Os historiadores sobre espíritos mais hábeis sempre dissiparam os limites entre o psicológico e o sobrenatural, criando cenas sobre espíritos ambíguas que são tão convincentes que a materialidade ou imaterialidade da aparição é irrelevante. Em An Account of Some Strange Disturbances in Aungier Street (1853), de Le Fanu, o herói assombrado submete-se ao “materialismo dos medicamentos”, tomando um tipo de droga antipsicótica vitoriana para banir sua “ilusão infernal”.
Será que isso significa que a aparição era apenas “subjetiva”? Não necessariamente. Durante os momentos calmos, o espírito pode estar “tão ativo e maligno quanto antes, embora eu não o tenha visto”. De qualquer forma, o elemento psicológico aumenta o poder de uma história sobre espíritos, se o espírito desencarnado for visto como real ou não.

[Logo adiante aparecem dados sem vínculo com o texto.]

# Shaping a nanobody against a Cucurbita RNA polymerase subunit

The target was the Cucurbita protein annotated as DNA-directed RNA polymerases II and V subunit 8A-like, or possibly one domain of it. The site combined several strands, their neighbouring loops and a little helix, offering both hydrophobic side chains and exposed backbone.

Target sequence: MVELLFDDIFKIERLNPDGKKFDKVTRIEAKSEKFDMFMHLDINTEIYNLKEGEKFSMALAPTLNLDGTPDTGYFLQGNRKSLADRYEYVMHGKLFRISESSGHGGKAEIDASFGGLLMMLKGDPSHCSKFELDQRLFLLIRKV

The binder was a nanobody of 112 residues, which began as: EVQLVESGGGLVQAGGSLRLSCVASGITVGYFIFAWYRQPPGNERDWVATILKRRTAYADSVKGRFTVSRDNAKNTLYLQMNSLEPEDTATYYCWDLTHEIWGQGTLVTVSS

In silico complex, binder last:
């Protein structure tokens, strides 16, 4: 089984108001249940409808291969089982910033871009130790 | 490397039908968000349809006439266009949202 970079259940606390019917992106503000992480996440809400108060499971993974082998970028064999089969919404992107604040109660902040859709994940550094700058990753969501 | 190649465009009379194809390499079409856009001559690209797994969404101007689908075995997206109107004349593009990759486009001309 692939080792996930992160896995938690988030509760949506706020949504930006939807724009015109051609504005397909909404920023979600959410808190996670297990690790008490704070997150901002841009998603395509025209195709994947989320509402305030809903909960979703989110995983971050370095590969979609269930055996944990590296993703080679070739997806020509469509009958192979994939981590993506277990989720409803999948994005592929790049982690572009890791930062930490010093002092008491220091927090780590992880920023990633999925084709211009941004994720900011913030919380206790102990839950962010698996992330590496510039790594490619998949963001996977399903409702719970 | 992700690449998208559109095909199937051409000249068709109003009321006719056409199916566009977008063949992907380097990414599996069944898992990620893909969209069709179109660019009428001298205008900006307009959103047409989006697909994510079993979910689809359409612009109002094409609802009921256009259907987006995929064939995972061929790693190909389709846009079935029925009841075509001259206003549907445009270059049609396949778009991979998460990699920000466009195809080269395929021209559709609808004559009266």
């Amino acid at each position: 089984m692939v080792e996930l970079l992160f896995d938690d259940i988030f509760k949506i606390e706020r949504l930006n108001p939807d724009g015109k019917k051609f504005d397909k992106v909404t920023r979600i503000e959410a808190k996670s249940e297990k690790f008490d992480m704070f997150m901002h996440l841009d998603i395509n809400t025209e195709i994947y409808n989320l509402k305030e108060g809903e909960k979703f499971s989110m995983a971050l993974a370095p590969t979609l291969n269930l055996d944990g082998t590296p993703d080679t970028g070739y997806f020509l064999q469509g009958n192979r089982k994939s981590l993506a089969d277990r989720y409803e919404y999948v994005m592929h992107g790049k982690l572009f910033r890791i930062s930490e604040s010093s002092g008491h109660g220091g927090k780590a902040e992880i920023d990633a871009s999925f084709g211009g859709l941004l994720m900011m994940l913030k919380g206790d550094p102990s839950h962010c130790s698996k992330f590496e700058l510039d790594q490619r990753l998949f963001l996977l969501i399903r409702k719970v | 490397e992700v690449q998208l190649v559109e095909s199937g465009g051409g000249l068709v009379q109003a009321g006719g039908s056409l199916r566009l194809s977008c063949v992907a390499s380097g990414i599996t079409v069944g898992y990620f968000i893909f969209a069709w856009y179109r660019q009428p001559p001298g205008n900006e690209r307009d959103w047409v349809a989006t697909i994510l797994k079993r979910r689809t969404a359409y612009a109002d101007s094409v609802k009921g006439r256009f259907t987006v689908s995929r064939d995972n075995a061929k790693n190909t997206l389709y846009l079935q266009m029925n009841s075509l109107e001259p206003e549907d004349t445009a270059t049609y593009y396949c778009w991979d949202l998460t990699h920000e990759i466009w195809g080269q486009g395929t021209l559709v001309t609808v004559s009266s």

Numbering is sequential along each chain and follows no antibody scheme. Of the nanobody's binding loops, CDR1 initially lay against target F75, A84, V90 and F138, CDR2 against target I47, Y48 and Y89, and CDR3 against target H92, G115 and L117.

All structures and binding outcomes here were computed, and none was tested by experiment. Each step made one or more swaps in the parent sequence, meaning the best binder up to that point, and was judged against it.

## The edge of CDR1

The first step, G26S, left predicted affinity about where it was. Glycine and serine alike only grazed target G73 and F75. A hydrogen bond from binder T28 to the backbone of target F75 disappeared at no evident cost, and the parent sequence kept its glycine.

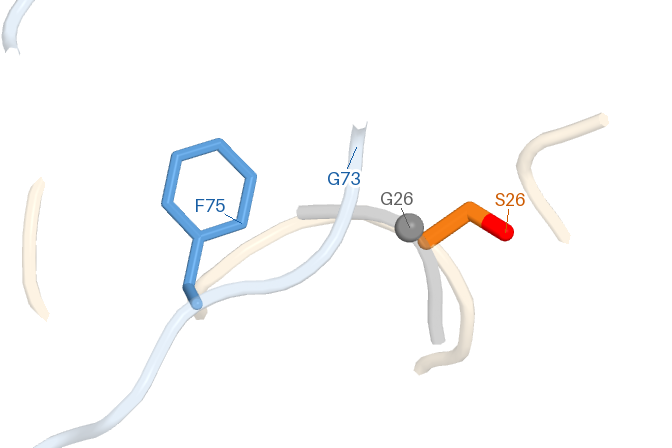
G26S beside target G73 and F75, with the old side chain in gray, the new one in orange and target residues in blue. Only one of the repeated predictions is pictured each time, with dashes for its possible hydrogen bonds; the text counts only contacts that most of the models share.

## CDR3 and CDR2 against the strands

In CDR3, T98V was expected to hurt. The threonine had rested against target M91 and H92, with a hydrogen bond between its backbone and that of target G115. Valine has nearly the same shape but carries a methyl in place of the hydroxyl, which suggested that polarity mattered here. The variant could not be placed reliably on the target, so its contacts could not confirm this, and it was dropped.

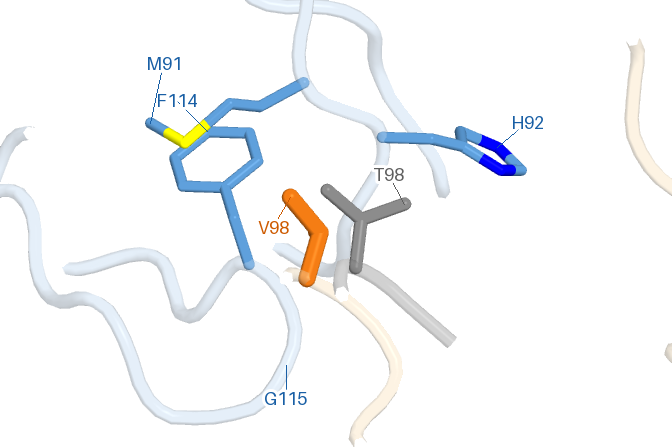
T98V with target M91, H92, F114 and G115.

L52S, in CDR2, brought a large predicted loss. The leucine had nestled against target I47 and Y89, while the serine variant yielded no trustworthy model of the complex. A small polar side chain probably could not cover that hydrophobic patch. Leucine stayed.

Os espíritos interiores também têm uma vantagem pragmática, pois ajudam a deixar de lado os problemas metafísicos e estéticos referentes a como fazer os espíritos parecerem convincentes ao observador. Afinal de contas, uma manifestação da psique pode aparecer com qualquer forma imaginada por um observador. Uma vez que os espíritos psicológicos tornaram-se populares, especialmente em clássicos como A volta do parafuso, de Henry James, os espíritos começaram a incorporar uma variedade de significados simbólicos e metafóricos. De James Joyce a Gabriel García Márquez, passando pelas “presenças” invasoras nos contos de Julio Cortázar ou os heróis que reaparecem como traidores nos textos de Jorge Luis Borges, várias obras da literatura moderna descrevem uma realidade assombrada, na qual a ausência ou o espírito desencarnado de uma pessoa ou coisa é muito mais poderosa que o ser em si.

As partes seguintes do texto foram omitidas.